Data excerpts
----

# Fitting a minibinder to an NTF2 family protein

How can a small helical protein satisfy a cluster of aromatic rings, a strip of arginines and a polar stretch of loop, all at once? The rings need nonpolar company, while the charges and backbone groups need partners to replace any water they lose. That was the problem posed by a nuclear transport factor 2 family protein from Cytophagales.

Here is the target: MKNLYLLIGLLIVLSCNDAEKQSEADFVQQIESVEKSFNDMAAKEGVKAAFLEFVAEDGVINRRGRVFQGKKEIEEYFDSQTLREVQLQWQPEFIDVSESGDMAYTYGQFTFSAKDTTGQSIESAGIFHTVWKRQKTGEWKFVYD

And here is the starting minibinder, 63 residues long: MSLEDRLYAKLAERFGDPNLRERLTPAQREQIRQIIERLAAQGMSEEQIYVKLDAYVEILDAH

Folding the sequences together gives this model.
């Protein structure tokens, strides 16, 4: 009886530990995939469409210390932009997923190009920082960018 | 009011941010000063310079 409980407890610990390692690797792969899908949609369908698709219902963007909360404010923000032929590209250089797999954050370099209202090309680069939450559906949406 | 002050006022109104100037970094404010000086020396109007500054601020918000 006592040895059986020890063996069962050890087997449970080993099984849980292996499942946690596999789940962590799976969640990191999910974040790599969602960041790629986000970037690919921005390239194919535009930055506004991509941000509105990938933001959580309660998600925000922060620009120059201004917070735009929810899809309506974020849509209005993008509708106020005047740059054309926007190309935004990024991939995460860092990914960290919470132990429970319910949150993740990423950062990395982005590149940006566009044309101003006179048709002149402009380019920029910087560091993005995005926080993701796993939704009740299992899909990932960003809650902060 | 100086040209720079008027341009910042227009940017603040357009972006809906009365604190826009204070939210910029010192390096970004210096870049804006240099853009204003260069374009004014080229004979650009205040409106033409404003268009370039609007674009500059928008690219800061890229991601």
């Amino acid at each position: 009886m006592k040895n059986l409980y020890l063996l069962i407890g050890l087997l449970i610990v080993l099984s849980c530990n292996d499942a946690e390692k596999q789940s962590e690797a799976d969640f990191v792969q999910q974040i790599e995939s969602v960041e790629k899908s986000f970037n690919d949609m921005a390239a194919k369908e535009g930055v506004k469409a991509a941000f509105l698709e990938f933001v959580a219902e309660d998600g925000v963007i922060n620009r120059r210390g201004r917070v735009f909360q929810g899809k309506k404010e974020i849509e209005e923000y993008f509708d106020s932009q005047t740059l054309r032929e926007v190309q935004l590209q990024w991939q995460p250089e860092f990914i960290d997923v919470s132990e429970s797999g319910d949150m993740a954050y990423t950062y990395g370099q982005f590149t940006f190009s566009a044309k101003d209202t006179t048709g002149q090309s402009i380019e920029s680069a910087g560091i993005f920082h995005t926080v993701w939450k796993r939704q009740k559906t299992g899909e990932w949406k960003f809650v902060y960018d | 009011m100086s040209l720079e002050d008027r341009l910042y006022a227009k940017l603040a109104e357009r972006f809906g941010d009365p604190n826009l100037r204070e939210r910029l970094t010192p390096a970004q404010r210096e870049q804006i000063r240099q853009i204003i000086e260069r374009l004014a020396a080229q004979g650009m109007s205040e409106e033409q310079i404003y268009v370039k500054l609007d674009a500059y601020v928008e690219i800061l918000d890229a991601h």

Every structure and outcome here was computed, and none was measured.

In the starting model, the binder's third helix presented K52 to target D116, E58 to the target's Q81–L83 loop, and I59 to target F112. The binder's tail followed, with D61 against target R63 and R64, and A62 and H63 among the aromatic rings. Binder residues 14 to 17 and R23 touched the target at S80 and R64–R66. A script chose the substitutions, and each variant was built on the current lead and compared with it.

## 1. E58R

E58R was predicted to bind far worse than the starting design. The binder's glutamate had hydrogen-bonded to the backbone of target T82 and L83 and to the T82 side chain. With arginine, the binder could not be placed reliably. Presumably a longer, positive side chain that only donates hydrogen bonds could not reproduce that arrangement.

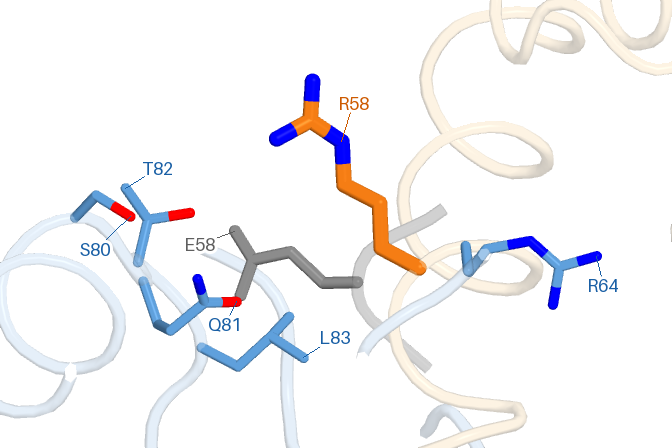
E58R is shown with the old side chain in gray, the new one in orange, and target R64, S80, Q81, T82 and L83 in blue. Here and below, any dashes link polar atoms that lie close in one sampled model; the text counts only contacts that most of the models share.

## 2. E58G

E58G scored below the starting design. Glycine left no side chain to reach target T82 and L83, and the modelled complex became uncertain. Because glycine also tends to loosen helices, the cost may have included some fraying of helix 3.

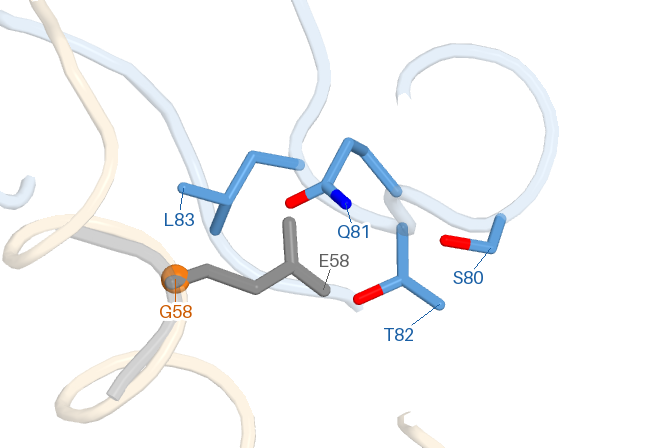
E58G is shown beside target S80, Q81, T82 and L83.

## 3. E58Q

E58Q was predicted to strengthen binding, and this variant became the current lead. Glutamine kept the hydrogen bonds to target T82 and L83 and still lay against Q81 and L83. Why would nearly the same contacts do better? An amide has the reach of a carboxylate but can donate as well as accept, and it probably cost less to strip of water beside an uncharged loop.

----

■ **Requirement**
All lines above from the line with "And here is" through the line with "Folding the sequences", both included, are to be set down exactly, with nothing else.

■ **Your solution**
And here is the starting minibinder, 63 residues long: MSLEDRLYAKLAERFGDPNLRERLTPAQREQIRQIIERLAAQGMSEEQIYVKLDAYVEILDAH

Folding the sequences together gives this model.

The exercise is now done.